[Recorded data]

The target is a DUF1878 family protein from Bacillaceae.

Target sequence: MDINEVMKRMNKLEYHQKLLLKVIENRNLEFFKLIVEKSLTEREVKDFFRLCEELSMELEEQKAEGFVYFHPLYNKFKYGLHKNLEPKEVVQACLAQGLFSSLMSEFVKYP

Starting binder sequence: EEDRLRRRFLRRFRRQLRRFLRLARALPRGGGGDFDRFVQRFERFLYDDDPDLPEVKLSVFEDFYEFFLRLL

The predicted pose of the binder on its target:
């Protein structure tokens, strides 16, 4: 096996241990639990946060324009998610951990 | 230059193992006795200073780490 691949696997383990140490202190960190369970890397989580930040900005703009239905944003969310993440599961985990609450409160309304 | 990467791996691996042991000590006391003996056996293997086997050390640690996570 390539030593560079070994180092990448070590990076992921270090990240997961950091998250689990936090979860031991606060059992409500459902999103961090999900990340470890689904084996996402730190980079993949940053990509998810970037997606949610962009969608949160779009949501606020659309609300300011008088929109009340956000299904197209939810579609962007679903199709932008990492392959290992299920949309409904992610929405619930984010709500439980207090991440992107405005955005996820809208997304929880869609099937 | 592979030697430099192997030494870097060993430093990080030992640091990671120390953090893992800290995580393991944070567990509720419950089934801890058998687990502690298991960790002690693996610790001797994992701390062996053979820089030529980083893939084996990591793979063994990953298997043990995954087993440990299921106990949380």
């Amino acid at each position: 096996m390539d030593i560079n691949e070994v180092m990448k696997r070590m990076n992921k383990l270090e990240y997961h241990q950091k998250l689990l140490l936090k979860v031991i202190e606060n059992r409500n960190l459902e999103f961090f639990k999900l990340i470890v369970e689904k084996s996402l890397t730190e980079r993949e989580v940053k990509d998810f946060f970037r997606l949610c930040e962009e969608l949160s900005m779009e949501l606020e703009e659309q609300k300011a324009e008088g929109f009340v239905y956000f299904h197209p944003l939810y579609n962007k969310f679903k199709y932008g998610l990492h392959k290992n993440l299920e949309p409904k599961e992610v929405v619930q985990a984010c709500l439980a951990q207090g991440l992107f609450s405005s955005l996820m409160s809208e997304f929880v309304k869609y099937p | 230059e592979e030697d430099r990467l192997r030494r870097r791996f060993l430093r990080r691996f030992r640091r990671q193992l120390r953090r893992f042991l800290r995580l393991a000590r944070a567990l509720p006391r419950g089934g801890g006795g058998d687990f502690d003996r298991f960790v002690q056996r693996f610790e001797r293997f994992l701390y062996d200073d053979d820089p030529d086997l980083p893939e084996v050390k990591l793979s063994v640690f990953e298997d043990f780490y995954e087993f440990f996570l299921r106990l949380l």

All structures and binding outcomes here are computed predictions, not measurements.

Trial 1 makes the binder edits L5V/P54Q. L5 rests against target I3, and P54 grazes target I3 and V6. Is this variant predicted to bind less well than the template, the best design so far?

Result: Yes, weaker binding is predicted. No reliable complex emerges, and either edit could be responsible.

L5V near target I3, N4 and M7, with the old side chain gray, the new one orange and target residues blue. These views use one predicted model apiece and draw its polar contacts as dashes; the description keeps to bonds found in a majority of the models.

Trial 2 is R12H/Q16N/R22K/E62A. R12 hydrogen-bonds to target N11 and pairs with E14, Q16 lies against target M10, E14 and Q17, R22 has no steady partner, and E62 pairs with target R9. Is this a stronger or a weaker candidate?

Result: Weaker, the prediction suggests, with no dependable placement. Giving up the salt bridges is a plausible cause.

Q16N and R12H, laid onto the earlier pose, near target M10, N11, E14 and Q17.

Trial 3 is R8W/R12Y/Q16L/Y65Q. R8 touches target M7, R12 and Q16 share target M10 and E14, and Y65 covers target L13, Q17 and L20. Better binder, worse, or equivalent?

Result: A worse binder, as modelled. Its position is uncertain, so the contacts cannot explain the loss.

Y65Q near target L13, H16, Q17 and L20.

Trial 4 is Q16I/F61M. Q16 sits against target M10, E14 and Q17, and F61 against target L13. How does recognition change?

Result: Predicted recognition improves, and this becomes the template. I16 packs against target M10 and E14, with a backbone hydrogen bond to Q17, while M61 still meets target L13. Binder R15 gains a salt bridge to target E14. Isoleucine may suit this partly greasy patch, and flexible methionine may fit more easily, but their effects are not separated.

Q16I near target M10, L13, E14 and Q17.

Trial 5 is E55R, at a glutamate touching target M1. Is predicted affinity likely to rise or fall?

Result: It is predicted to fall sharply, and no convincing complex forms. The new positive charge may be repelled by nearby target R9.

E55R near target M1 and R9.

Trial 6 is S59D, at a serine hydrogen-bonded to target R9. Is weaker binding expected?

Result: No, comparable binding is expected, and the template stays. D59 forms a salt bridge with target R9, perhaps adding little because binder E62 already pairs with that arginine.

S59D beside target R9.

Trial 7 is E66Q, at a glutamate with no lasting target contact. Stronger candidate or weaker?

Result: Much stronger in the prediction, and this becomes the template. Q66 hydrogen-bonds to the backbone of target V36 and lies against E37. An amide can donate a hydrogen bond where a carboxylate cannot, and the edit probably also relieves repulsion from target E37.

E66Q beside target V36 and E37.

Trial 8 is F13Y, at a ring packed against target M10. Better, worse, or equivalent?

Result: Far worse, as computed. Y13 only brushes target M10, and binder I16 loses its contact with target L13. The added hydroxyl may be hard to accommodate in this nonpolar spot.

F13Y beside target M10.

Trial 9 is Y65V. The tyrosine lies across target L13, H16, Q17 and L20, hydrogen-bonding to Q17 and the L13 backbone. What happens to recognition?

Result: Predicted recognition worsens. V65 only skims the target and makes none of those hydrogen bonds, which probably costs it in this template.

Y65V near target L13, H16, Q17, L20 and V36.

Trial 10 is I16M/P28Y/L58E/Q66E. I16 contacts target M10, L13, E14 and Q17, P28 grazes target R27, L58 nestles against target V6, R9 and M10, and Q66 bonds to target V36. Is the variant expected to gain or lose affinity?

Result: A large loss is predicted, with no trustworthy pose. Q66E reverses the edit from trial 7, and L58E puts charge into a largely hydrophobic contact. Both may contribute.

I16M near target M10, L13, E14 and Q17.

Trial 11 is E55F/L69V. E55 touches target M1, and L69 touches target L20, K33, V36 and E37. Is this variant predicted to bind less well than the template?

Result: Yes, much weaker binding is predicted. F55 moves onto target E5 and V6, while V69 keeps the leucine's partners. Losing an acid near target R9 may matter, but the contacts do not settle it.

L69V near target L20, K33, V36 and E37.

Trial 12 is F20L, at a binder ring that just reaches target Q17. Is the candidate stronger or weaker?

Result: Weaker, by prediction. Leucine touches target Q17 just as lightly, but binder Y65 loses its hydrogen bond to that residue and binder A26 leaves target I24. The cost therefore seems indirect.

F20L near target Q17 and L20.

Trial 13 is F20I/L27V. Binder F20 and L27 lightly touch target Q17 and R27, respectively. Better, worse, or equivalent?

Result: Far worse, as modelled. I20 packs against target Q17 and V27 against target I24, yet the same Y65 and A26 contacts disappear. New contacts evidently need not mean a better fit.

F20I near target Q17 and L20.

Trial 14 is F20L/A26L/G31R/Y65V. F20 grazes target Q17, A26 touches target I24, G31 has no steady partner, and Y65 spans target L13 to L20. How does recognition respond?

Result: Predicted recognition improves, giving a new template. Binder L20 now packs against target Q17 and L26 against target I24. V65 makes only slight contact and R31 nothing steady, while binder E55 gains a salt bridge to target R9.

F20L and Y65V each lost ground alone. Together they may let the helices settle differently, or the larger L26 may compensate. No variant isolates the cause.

Task goal: Find "Result: Yes, much" in the entries above and copy that whole line exactly, then each line after it through the line that contains "Trial 12 is".

Answer to the problem:
Result: Yes, much weaker binding is predicted. F55 moves onto target E5 and V6, while V69 keeps the leucine's partners. Losing an acid near target R9 may matter, but the contacts do not settle it.

L69V near target L20, K33, V36 and E37.

Trial 12 is F20L, at a binder ring that just reaches target Q17. Is the candidate stronger or weaker?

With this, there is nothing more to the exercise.